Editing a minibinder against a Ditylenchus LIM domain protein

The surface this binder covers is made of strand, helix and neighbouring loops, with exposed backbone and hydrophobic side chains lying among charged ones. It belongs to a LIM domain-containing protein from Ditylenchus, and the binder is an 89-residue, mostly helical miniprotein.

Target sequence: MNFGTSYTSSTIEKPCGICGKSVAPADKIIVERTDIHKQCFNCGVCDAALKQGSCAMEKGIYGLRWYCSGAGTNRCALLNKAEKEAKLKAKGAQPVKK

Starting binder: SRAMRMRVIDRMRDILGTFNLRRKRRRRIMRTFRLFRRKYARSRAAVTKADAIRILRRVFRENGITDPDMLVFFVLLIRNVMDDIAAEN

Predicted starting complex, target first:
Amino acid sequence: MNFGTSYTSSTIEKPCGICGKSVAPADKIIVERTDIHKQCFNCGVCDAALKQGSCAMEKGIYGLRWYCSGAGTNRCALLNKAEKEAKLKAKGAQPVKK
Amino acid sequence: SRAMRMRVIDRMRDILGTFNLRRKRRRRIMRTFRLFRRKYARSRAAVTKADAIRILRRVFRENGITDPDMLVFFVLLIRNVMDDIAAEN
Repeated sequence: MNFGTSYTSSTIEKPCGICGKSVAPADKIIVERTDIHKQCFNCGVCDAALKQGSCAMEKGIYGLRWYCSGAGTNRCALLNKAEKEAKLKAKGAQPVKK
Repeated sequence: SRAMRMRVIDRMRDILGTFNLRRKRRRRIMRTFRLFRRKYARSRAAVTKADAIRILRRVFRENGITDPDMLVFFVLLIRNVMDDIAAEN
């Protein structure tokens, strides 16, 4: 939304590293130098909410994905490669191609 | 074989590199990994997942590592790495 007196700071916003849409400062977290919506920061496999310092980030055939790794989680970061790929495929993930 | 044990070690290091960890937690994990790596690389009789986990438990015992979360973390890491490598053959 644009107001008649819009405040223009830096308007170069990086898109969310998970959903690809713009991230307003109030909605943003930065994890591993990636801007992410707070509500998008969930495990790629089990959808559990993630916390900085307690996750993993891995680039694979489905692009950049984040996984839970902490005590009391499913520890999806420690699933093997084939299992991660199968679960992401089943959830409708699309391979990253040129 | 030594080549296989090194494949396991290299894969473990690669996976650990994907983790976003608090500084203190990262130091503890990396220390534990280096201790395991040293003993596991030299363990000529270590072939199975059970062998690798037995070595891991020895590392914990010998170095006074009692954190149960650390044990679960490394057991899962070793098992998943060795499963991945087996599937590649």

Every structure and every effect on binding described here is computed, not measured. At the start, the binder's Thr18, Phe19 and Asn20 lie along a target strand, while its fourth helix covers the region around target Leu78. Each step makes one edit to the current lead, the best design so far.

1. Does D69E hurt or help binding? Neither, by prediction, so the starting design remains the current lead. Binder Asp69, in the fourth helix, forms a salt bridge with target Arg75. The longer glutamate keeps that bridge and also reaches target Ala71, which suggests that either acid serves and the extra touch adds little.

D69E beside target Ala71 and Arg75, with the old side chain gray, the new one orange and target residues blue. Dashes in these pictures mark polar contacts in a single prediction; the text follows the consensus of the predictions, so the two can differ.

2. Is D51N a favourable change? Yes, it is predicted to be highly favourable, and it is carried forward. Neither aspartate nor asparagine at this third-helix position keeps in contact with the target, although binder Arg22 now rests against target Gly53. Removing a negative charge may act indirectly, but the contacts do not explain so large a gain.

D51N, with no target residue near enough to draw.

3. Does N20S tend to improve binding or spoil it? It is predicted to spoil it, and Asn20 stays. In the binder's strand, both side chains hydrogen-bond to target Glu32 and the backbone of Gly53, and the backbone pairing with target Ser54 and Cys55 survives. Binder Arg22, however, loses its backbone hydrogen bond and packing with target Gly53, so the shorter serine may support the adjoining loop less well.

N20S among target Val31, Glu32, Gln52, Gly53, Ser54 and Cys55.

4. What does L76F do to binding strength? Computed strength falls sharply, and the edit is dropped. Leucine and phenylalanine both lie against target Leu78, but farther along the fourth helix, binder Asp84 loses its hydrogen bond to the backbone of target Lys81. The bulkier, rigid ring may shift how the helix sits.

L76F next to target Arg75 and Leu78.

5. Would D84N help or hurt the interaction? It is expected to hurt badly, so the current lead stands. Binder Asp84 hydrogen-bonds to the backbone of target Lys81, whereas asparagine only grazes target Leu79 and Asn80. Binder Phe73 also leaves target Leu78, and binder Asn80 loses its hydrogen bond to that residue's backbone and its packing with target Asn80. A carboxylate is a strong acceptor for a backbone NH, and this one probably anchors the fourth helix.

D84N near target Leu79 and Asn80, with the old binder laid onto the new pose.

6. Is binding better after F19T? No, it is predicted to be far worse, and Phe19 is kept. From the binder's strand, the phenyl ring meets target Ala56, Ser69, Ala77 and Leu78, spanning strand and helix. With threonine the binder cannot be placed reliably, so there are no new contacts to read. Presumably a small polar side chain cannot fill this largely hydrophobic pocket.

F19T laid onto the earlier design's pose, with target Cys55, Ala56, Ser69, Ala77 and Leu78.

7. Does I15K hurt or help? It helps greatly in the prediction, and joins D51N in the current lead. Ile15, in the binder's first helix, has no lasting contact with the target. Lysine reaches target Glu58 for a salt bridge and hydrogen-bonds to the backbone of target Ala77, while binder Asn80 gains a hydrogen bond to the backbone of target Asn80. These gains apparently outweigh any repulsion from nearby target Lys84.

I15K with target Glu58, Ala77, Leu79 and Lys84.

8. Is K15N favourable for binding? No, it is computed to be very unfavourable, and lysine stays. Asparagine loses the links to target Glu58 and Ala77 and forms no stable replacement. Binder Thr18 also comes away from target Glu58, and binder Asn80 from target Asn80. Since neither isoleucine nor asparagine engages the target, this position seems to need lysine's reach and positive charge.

# [Exercise prompt]
Each record above is to be returned verbatim.

# [Answer below]
Editing a minibinder against a Ditylenchus LIM domain protein

The surface this binder covers is made of strand, helix and neighbouring loops, with exposed backbone and hydrophobic side chains lying among charged ones. It belongs to a LIM domain-containing protein from Ditylenchus, and the binder is an 89-residue, mostly helical miniprotein.

Target sequence: MNFGTSYTSSTIEKPCGICGKSVAPADKIIVERTDIHKQCFNCGVCDAALKQGSCAMEKGIYGLRWYCSGAGTNRCALLNKAEKEAKLKAKGAQPVKK

Starting binder: SRAMRMRVIDRMRDILGTFNLRRKRRRRIMRTFRLFRRKYARSRAAVTKADAIRILRRVFRENGITDPDMLVFFVLLIRNVMDDIAAEN

Predicted starting complex, target first:
Amino acid sequence: MNFGTSYTSSTIEKPCGICGKSVAPADKIIVERTDIHKQCFNCGVCDAALKQGSCAMEKGIYGLRWYCSGAGTNRCALLNKAEKEAKLKAKGAQPVKK
Amino acid sequence: SRAMRMRVIDRMRDILGTFNLRRKRRRRIMRTFRLFRRKYARSRAAVTKADAIRILRRVFRENGITDPDMLVFFVLLIRNVMDDIAAEN
Repeated sequence: MNFGTSYTSSTIEKPCGICGKSVAPADKIIVERTDIHKQCFNCGVCDAALKQGSCAMEKGIYGLRWYCSGAGTNRCALLNKAEKEAKLKAKGAQPVKK
Repeated sequence: SRAMRMRVIDRMRDILGTFNLRRKRRRRIMRTFRLFRRKYARSRAAVTKADAIRILRRVFRENGITDPDMLVFFVLLIRNVMDDIAAEN
């Protein structure tokens, strides 16, 4: 939304590293130098909410994905490669191609 | 074989590199990994997942590592790495 007196700071916003849409400062977290919506920061496999310092980030055939790794989680970061790929495929993930 | 044990070690290091960890937690994990790596690389009789986990438990015992979360973390890491490598053959 644009107001008649819009405040223009830096308007170069990086898109969310998970959903690809713009991230307003109030909605943003930065994890591993990636801007992410707070509500998008969930495990790629089990959808559990993630916390900085307690996750993993891995680039694979489905692009950049984040996984839970902490005590009391499913520890999806420690699933093997084939299992991660199968679960992401089943959830409708699309391979990253040129 | 030594080549296989090194494949396991290299894969473990690669996976650990994907983790976003608090500084203190990262130091503890990396220390534990280096201790395991040293003993596991030299363990000529270590072939199975059970062998690798037995070595891991020895590392914990010998170095006074009692954190149960650390044990679960490394057991899962070793098992998943060795499963991945087996599937590649």

Every structure and every effect on binding described here is computed, not measured. At the start, the binder's Thr18, Phe19 and Asn20 lie along a target strand, while its fourth helix covers the region around target Leu78. Each step makes one edit to the current lead, the best design so far.

1. Does D69E hurt or help binding? Neither, by prediction, so the starting design remains the current lead. Binder Asp69, in the fourth helix, forms a salt bridge with target Arg75. The longer glutamate keeps that bridge and also reaches target Ala71, which suggests that either acid serves and the extra touch adds little.

D69E beside target Ala71 and Arg75, with the old side chain gray, the new one orange and target residues blue. Dashes in these pictures mark polar contacts in a single prediction; the text follows the consensus of the predictions, so the two can differ.

2. Is D51N a favourable change? Yes, it is predicted to be highly favourable, and it is carried forward. Neither aspartate nor asparagine at this third-helix position keeps in contact with the target, although binder Arg22 now rests against target Gly53. Removing a negative charge may act indirectly, but the contacts do not explain so large a gain.

D51N, with no target residue near enough to draw.

3. Does N20S tend to improve binding or spoil it? It is predicted to spoil it, and Asn20 stays. In the binder's strand, both side chains hydrogen-bond to target Glu32 and the backbone of Gly53, and the backbone pairing with target Ser54 and Cys55 survives. Binder Arg22, however, loses its backbone hydrogen bond and packing with target Gly53, so the shorter serine may support the adjoining loop less well.

N20S among target Val31, Glu32, Gln52, Gly53, Ser54 and Cys55.

4. What does L76F do to binding strength? Computed strength falls sharply, and the edit is dropped. Leucine and phenylalanine both lie against target Leu78, but farther along the fourth helix, binder Asp84 loses its hydrogen bond to the backbone of target Lys81. The bulkier, rigid ring may shift how the helix sits.

L76F next to target Arg75 and Leu78.

5. Would D84N help or hurt the interaction? It is expected to hurt badly, so the current lead stands. Binder Asp84 hydrogen-bonds to the backbone of target Lys81, whereas asparagine only grazes target Leu79 and Asn80. Binder Phe73 also leaves target Leu78, and binder Asn80 loses its hydrogen bond to that residue's backbone and its packing with target Asn80. A carboxylate is a strong acceptor for a backbone NH, and this one probably anchors the fourth helix.

D84N near target Leu79 and Asn80, with the old binder laid onto the new pose.

6. Is binding better after F19T? No, it is predicted to be far worse, and Phe19 is kept. From the binder's strand, the phenyl ring meets target Ala56, Ser69, Ala77 and Leu78, spanning strand and helix. With threonine the binder cannot be placed reliably, so there are no new contacts to read. Presumably a small polar side chain cannot fill this largely hydrophobic pocket.

F19T laid onto the earlier design's pose, with target Cys55, Ala56, Ser69, Ala77 and Leu78.

7. Does I15K hurt or help? It helps greatly in the prediction, and joins D51N in the current lead. Ile15, in the binder's first helix, has no lasting contact with the target. Lysine reaches target Glu58 for a salt bridge and hydrogen-bonds to the backbone of target Ala77, while binder Asn80 gains a hydrogen bond to the backbone of target Asn80. These gains apparently outweigh any repulsion from nearby target Lys84.

I15K with target Glu58, Ala77, Leu79 and Lys84.

8. Is K15N favourable for binding? No, it is computed to be very unfavourable, and lysine stays. Asparagine loses the links to target Glu58 and Ala77 and forms no stable replacement. Binder Thr18 also comes away from target Glu58, and binder Asn80 from target Asn80. Since neither isoleucine nor asparagine engages the target, this position seems to need lysine's reach and positive charge.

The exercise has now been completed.